- #1
Lennart Stern said:The mathematical problem:
$\theta$ is a constant that equals 0.8.
We consider the set
'$ S=\left\{(F,h):F is a decreasing function from R^{+} to R^{+}, h\in R, 0=1- \frac{\theta+1)}{\theta} \frac {(\int^{h}_{y=0} F(y) dy)}{/F(0)} \frac{F(0)-\frac{1}{2}}{F(0)-F(h)} \right\}$'
The function L is defined on S by
$ L(F,h)= \frac{\int^{h}_{x=0} \int^{h}_{y=x} F(y) dy dx} {\int^{h}_{x=0} \int^{h}_{y=0} F(y) dy dx} h$
We want to find the maximal value of L.
A further problem:
Denote by $L(\theta)$ the maximal value of L. What is $max_{\theta \in (0,1)} \frac {L(\theta)}{\theta}$ ?
A variational problem with the constraint of decreasing function is a type of optimization problem where the goal is to find the function that minimizes a certain quantity, subject to the condition that the function must be decreasing. In other words, the function must have a negative slope.

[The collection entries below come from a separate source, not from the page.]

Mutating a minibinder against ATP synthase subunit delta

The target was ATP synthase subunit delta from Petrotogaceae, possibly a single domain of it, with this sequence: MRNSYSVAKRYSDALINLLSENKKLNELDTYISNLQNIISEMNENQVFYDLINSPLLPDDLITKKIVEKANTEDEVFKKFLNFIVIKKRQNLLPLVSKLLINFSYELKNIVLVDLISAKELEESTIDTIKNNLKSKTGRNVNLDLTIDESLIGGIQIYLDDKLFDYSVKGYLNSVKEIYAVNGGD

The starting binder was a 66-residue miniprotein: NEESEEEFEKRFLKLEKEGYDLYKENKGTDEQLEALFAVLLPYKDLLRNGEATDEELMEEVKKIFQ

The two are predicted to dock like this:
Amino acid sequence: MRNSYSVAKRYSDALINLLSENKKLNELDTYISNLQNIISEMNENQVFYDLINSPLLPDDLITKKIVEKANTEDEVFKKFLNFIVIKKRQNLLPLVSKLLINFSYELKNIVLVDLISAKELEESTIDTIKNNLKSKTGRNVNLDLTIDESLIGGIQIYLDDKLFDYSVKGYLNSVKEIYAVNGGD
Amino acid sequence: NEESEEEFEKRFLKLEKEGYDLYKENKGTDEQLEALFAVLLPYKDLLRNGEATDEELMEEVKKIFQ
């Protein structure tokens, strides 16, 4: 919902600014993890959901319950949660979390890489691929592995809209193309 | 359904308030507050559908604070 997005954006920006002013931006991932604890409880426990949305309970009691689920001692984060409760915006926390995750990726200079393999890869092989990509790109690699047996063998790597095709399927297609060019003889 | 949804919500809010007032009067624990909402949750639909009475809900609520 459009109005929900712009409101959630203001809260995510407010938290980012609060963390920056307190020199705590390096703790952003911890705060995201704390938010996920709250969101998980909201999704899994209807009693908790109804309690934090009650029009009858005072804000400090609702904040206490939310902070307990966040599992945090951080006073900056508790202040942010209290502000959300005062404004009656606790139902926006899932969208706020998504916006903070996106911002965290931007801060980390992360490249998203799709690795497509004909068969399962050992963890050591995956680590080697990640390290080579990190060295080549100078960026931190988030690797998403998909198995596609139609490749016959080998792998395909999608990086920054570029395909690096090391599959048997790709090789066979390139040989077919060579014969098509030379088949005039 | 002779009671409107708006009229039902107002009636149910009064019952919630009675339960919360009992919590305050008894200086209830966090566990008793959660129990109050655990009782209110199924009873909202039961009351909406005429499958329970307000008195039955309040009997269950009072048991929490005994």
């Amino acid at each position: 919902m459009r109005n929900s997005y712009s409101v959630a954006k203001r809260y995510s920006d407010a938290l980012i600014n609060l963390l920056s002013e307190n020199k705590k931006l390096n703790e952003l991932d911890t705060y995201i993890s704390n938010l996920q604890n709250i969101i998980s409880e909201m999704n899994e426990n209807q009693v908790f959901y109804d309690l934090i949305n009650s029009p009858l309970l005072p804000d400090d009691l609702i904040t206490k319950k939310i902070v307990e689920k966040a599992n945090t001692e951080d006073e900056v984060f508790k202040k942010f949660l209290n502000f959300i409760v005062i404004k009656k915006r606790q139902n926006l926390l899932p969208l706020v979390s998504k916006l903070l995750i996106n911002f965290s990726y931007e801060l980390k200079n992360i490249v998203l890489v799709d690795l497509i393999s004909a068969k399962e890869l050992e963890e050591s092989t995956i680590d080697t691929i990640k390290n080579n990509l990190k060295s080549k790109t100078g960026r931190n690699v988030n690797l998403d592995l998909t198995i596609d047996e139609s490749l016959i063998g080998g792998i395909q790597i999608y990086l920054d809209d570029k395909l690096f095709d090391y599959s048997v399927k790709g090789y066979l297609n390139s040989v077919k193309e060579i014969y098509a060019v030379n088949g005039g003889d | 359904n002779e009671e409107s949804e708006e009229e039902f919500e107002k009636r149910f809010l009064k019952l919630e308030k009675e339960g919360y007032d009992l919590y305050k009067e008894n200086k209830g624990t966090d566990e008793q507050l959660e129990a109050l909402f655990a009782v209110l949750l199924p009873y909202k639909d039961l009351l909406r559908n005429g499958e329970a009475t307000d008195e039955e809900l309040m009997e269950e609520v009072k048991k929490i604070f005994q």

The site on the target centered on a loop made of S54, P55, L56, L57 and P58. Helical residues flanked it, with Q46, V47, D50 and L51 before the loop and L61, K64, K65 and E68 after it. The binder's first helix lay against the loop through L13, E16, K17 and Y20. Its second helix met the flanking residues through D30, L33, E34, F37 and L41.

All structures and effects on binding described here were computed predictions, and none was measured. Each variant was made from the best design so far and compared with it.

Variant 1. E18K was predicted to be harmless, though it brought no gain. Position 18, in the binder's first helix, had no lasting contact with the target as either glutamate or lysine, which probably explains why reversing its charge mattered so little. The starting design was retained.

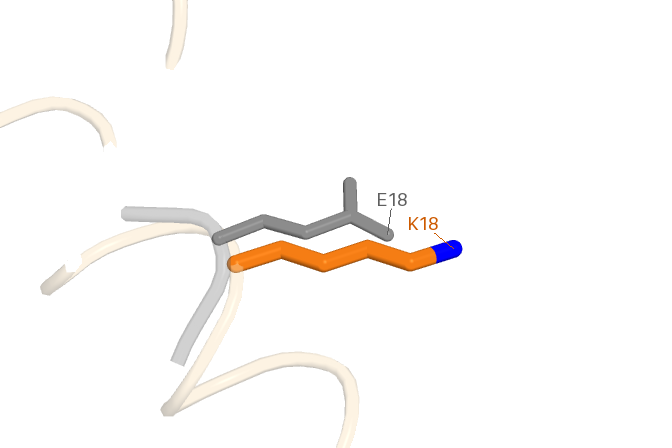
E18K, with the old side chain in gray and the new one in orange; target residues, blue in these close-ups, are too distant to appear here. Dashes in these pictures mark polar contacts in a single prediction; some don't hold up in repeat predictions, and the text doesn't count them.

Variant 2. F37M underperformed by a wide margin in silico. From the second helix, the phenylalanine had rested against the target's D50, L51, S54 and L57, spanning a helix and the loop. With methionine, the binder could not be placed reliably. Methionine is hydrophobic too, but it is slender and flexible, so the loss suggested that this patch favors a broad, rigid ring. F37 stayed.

A variational problem with the constraint of decreasing function is different from a standard optimization problem in that it adds an additional condition or constraint for the function to meet. This constraint makes the problem more challenging and may require different techniques to solve.

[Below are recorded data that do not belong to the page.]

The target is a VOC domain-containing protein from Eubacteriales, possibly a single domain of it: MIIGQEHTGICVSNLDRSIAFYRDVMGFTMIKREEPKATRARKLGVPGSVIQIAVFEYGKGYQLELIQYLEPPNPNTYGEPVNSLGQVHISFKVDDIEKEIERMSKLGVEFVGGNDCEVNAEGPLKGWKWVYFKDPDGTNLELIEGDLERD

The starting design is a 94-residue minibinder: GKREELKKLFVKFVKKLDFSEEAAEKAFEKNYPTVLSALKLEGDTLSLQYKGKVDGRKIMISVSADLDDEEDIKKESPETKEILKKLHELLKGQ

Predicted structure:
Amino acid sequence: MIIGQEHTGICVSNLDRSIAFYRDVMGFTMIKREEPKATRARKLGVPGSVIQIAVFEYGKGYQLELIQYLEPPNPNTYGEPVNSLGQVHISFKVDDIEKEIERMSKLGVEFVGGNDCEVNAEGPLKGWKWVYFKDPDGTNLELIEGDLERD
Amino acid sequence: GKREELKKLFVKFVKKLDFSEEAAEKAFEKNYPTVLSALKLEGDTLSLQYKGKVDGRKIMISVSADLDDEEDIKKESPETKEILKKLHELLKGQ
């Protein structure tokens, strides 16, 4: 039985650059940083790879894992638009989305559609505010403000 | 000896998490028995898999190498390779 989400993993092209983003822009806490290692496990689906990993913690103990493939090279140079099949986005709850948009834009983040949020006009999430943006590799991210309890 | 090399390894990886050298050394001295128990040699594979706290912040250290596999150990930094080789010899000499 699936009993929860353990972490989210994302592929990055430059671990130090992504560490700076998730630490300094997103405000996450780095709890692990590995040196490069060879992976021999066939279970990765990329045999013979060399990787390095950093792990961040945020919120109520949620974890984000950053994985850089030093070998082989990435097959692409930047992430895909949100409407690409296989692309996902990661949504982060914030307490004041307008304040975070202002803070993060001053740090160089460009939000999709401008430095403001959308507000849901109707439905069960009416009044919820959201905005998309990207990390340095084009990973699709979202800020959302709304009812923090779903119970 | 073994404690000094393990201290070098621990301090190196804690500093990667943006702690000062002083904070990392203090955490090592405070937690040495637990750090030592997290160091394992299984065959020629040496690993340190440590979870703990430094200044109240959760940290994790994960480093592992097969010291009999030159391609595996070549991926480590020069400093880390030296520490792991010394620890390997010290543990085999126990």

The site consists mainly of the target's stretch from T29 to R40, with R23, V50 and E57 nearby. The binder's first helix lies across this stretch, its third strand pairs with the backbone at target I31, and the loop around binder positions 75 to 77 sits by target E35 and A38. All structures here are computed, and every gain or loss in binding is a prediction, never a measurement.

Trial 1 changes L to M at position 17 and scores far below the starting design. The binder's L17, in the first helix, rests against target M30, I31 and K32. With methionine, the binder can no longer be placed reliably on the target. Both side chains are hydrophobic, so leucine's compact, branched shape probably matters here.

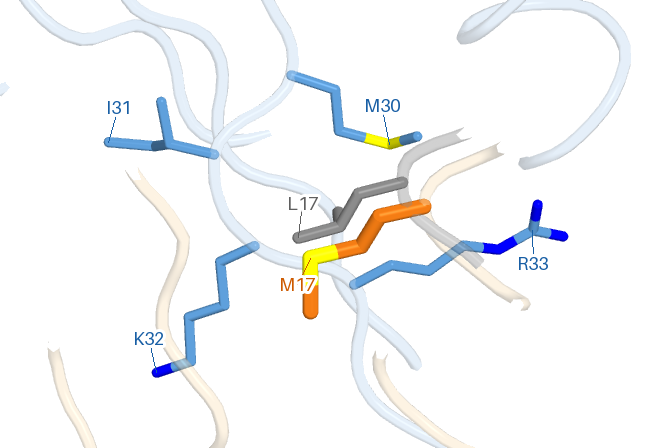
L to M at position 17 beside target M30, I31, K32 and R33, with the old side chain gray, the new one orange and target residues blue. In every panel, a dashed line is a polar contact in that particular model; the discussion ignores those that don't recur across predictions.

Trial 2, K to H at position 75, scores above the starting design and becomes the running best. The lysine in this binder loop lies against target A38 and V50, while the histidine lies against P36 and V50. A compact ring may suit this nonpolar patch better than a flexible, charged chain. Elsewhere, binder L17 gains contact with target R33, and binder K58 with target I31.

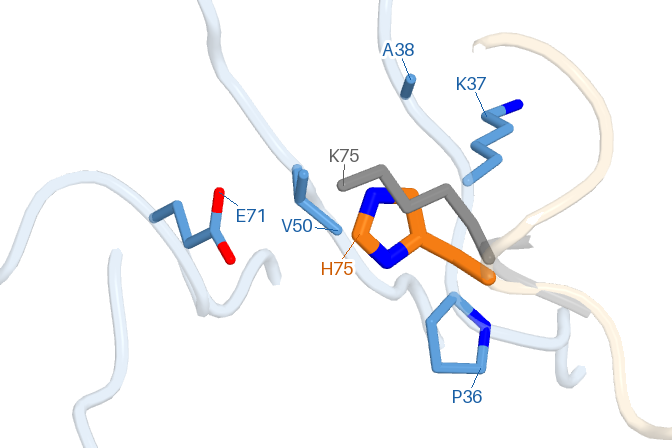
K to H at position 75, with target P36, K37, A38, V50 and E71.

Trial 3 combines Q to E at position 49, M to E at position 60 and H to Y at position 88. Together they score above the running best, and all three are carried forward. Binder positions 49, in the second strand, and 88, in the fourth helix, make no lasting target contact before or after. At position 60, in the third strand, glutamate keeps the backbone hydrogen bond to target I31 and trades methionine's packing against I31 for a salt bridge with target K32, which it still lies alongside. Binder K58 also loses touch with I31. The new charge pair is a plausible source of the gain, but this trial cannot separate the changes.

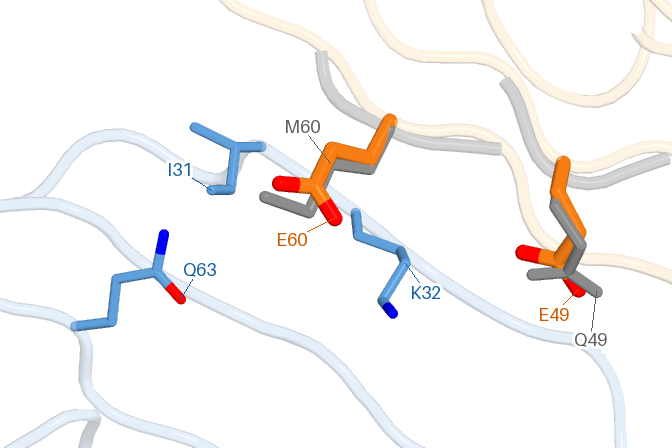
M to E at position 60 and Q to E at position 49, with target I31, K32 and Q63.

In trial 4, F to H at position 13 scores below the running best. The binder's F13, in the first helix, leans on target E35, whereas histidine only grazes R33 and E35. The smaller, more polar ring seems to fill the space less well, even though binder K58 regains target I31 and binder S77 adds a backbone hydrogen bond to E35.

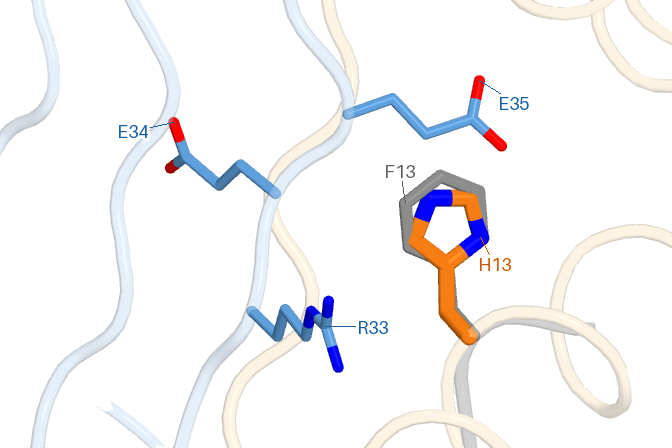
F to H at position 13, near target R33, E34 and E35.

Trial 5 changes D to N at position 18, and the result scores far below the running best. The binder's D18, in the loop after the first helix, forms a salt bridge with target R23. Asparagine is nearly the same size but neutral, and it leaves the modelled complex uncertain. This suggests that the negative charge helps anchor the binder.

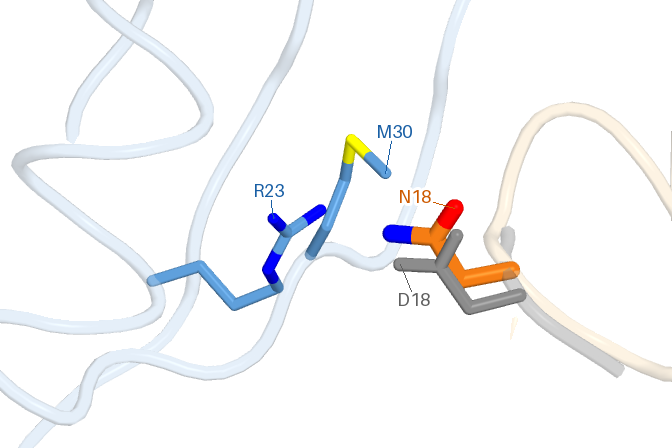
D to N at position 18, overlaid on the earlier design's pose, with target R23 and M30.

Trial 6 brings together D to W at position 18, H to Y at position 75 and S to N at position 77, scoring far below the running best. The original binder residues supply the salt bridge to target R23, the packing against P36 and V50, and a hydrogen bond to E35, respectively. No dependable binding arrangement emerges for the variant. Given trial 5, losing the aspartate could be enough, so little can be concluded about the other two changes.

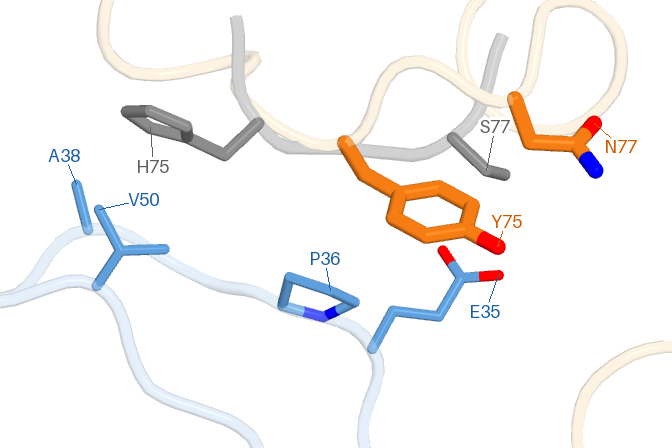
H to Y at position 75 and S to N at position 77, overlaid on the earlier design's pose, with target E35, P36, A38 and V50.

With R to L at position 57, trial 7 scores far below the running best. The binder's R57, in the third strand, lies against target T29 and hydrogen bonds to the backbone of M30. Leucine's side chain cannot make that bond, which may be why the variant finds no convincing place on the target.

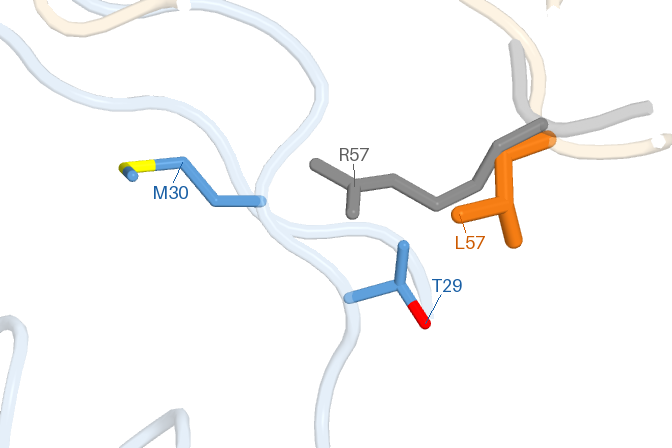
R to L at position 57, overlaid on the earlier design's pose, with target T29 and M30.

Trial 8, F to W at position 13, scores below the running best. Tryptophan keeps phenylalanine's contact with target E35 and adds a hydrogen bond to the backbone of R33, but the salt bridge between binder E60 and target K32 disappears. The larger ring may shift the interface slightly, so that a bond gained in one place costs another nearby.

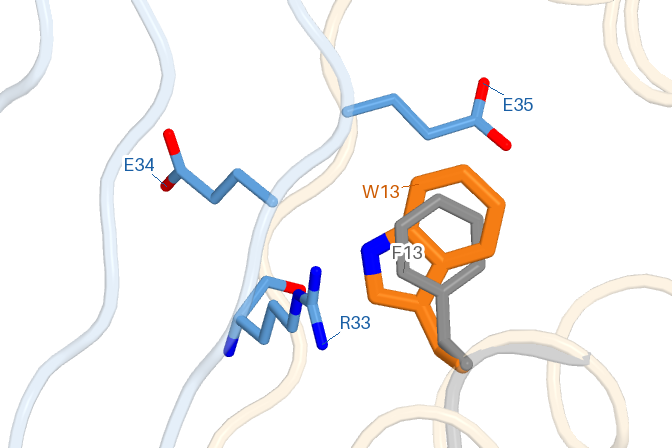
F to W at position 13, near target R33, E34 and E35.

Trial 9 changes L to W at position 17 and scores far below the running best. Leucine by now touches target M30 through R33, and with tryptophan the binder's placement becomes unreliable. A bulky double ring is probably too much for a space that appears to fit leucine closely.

A variational problem with the constraint of decreasing function has many applications in fields such as economics, physics, and engineering. For example, in economics, it can be used to model demand curves, while in physics, it can be used to describe the motion of a falling object.
The solution to a variational problem with the constraint of decreasing function is typically determined using the Euler-Lagrange equation, which is a mathematical formula that finds the function that minimizes the given quantity while satisfying the constraint of being decreasing.
Yes, a variational problem with the constraint of decreasing function can have multiple solutions. However, in most cases, there is a unique solution that is the global minimum. In some cases, there may be multiple local minima, but only one global minimum that meets the constraint.